You have to do it, kid, I tell myself.  You need to be an adult and take care of your sick wife, not make a scene.  “What’s the worst that can happen?” I think.  After all, I’m at a hospital.

I head up over the tall bridge, trying not to hyperventilate.  There’s barely a hint of a breeze, which is very much in my favor.  On the other side, I see the emergency room entrance and a large parking lot.  I wonder whether this is where the Uber driver dropped me off.  And I wonder whether I should go sit in the emergency room for a while to fortify myself for the remainder of this outdoor walk.  No, I tell myself, I must be almost there.  I see the edge of a building, and as I come around the corner, there’s the car.  I made it.

 

Sunday

Berkeley is about 80 miles west of Sacramento via Interstate 80.  Eighty on 80.  This will be my second Scrabble tournament there, my first having been just recently, on New Year’s Day.  I performed very poorly on that occasion, having lost every game.  But I’m a glutton for punishment and I’m back for more.

To me, competitive Scrabble is a lot like playing the video poker machines in Reno, another pastime I enjoy.  It’s not about winning or losing.  It’s about playing the game.

Although I’m not a very good driver and am not good with directions, this is one trip even I can pull off successfully.  The tournament is at the director’s house.  Our homes are each about a mile from the freeway.  Only the long stretch of I-80 stands between me and a good fight over a Scrabble board.

Last time, I had to lug two heavy bags up the host’s steep stairway.  One bag carries my Scrabble board and equipment, the other my food.  There is always plenty of food at a house tournament.  When you’re vegan, however (and gluten-free to boot), you know to bring your own.  I had a hard time pulling those bags up, one at a time, step by step.

I didn’t really know what to expect.  I found out about the New Year’s tournament from a bare mention in an email sent out by another director.  It was our host’s first time directing, and she didn’t publish the particulars in advance.

Now, however, she’s learned by experience.  An email went out to participants with all the details.  Last time, there were an odd number of competitors, and most of us had to have a “bye” (sit out a round).  During my bye, I made the mistake of sitting on my host’s sofa in her living room.  I sunk in and couldn’t get up.  Fortunately, our host is a personal trainer who is strong and extremely physically fit.  She grabbed my arm and pulled with all her might.  She nearly fell over backward, but she got me up.

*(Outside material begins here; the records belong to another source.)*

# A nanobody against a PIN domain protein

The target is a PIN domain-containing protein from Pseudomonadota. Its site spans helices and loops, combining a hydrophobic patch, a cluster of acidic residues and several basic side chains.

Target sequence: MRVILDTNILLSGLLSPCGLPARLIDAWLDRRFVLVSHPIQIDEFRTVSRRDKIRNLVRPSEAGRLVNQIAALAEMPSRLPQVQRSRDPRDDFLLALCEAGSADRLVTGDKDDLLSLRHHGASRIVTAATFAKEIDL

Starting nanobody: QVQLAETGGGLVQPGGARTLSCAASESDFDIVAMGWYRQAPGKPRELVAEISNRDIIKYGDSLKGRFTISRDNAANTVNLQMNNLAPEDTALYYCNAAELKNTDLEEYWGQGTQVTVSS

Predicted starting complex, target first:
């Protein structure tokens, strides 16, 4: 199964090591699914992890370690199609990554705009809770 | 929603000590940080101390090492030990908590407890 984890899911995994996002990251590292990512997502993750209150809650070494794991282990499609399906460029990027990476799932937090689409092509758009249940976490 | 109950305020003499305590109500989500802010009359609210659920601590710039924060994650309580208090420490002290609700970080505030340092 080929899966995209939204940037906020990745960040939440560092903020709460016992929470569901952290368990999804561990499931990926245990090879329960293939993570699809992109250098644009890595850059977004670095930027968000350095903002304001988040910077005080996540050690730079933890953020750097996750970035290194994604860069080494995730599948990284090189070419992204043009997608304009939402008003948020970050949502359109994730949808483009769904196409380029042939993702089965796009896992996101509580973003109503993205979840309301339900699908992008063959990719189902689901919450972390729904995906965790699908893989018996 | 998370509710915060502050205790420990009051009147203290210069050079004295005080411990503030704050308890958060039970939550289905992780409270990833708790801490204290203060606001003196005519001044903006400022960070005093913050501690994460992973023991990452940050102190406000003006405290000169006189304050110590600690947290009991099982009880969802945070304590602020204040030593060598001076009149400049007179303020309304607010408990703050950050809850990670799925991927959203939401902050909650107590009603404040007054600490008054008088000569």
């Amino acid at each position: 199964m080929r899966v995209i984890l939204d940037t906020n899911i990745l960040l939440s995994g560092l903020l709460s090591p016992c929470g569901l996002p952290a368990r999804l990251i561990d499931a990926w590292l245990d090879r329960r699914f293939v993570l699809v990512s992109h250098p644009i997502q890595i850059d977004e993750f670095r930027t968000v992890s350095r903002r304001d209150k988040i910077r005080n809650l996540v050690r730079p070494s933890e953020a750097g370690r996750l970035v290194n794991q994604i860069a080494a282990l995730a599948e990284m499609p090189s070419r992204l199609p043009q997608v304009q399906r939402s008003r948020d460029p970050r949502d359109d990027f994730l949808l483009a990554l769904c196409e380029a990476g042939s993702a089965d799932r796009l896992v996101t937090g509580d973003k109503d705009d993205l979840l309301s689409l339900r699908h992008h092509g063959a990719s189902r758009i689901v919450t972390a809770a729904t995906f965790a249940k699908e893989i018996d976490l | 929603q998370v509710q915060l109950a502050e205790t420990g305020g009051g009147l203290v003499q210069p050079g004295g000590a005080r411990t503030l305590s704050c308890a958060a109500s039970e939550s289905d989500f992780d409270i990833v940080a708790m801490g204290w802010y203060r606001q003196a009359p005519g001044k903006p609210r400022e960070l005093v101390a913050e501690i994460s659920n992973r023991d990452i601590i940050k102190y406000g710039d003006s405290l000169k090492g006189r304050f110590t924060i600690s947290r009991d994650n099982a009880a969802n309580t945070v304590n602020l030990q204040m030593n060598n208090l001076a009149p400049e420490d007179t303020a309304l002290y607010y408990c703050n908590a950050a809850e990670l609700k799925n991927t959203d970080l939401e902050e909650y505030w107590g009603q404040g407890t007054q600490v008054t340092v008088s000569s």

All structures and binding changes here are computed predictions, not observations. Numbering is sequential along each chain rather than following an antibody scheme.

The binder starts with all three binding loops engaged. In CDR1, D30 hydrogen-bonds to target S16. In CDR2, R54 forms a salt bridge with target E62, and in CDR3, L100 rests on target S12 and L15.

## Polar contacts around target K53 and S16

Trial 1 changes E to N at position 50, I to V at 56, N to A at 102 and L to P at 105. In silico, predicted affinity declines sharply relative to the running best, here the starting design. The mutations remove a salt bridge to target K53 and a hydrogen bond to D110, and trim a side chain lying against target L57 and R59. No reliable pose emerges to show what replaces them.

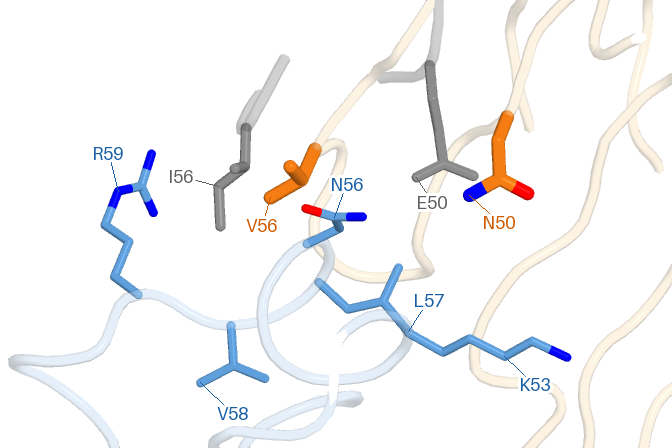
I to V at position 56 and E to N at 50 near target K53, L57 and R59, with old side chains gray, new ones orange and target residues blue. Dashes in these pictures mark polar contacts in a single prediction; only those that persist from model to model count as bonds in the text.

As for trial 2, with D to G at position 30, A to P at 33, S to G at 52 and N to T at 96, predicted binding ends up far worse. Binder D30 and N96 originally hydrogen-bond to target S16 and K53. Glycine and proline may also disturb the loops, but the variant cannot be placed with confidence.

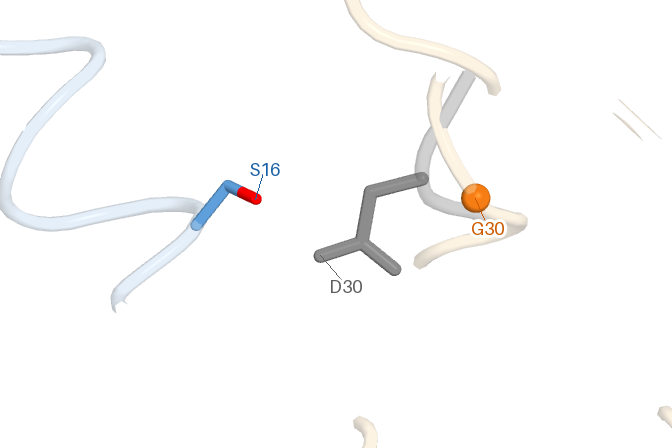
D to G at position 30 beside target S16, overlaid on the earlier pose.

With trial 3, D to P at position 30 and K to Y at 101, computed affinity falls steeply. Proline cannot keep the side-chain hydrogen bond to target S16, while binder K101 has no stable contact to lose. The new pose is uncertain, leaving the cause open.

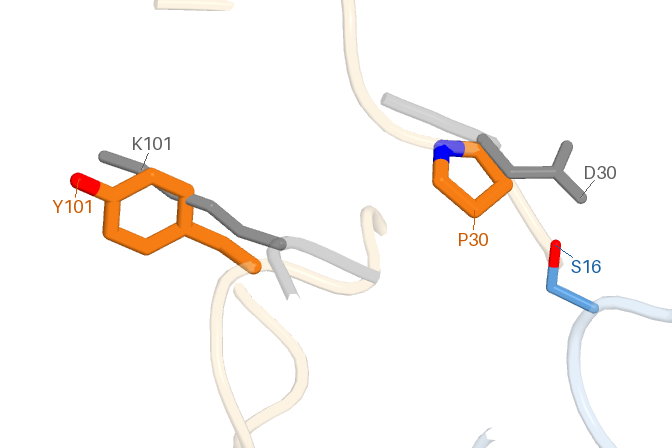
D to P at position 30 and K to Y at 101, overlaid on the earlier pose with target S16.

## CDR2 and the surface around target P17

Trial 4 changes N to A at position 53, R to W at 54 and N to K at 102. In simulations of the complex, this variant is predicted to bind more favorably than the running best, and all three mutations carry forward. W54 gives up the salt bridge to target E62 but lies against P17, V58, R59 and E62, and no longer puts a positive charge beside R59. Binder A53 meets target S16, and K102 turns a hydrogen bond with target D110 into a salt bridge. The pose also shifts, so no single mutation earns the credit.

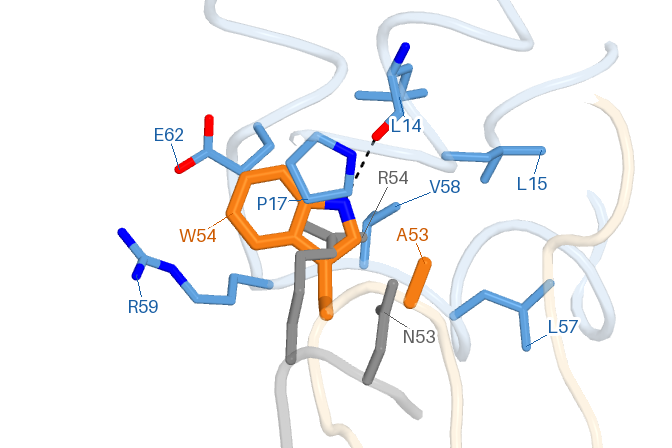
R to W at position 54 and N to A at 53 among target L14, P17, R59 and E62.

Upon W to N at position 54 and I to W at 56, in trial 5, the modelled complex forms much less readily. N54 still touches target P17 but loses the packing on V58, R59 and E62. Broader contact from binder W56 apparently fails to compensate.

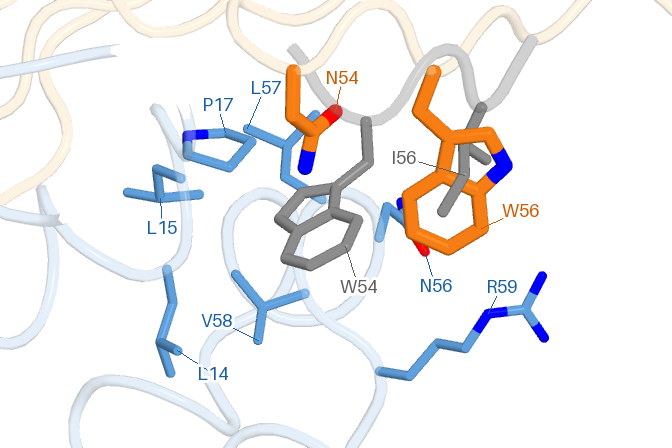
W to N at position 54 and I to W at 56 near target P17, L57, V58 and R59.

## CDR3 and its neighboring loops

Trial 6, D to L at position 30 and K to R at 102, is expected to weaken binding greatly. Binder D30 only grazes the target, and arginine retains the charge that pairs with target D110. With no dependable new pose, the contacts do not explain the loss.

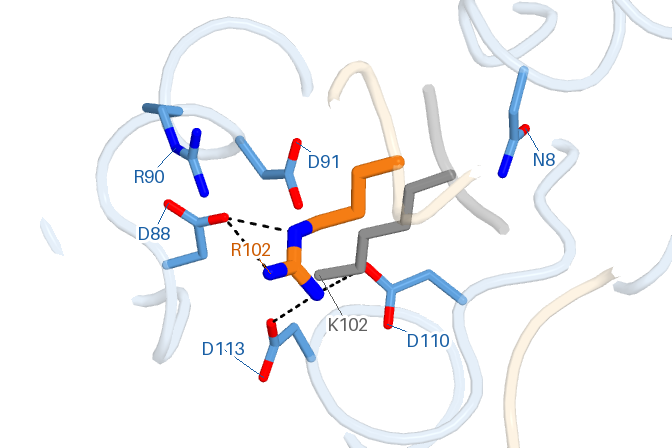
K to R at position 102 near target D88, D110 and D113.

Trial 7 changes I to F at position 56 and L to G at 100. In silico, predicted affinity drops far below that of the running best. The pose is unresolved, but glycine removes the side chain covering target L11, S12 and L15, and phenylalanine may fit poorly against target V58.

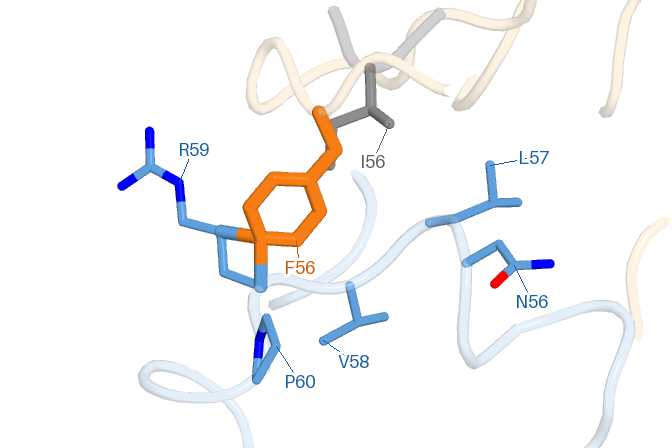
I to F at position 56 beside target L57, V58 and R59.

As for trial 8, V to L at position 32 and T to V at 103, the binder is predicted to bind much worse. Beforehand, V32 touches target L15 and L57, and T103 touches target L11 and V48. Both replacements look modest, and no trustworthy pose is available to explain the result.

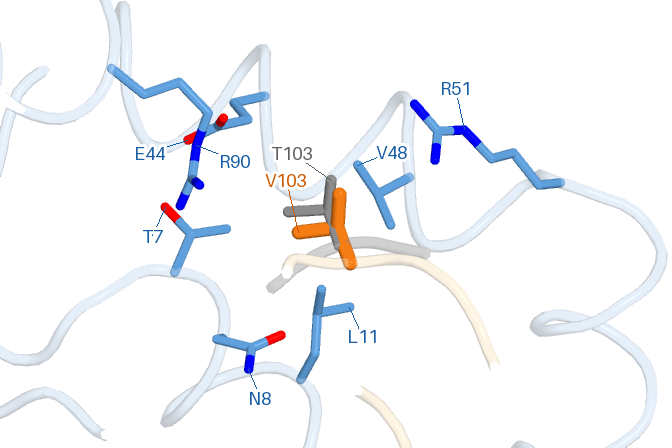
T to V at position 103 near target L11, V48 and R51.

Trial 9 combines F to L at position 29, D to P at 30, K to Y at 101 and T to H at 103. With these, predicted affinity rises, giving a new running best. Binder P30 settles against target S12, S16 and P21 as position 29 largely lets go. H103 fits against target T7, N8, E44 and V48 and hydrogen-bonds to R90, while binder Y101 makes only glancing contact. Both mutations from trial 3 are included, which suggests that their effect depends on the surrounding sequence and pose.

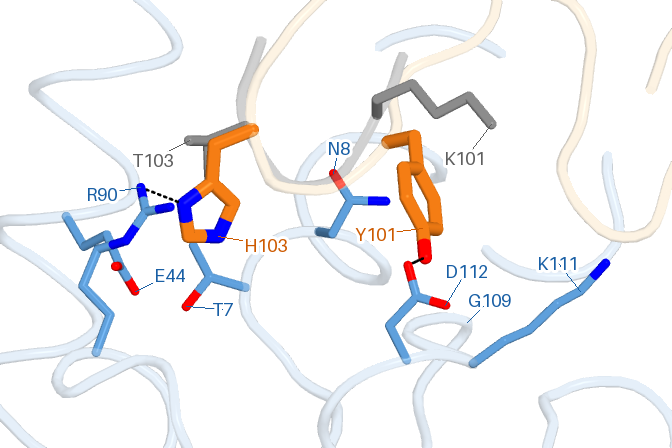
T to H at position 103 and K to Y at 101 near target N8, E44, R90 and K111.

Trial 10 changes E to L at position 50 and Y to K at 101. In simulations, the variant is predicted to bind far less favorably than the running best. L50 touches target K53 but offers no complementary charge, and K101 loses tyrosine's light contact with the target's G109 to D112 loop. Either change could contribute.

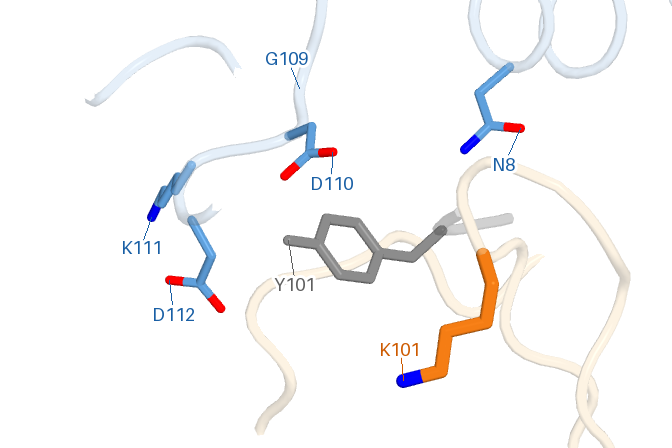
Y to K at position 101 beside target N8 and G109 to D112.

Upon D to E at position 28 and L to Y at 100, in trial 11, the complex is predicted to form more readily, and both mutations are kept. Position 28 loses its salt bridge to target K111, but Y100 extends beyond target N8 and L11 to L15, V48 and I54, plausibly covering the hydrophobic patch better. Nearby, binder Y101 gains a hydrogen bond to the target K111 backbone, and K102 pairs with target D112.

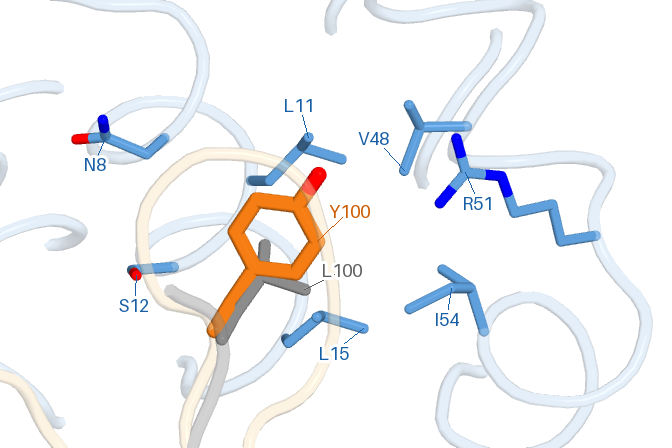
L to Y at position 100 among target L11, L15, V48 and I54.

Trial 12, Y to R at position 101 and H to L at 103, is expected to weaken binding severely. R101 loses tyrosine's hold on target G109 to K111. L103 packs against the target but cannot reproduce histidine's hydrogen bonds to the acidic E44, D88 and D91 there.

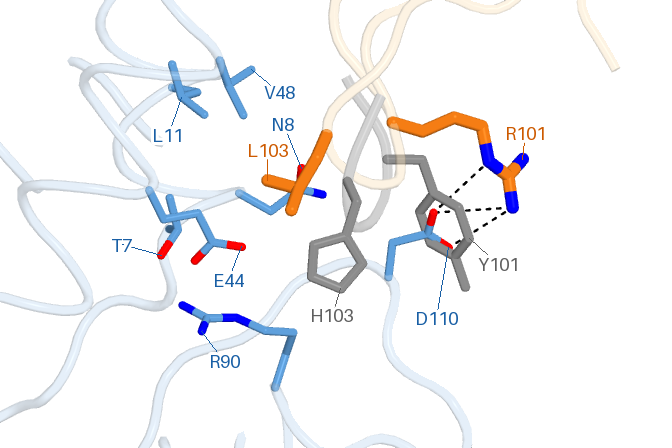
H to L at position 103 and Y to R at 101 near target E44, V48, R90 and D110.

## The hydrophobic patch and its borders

This time, as soon as I entered, our host informed me that she had set up a playing room downstairs in addition to the upstairs tables.  Would I perhaps like to stay downstairs?  Hmm, and avoid lugging everything up that flight of stairs?  Oh, yes!

The host had warned attendees in advance that she has cats, but that they stay downstairs.  One of her feline friends, an amiable orange tabby, took a liking to me as soon as I sat down and set up my Scrabble board.  After the obligatory scratch of the belly and behind the ears, he decided that I’d do just fine as a Scrabble partner.

And so I started off the tournament with a smile, and even managed to win one game this time around.  I enjoyed munching on the soy meat and potatoes that my wife had prepared that morning.  Happy birthday to me!

I had no idea that I’d spend the rest of the week going back and forth to the hospital.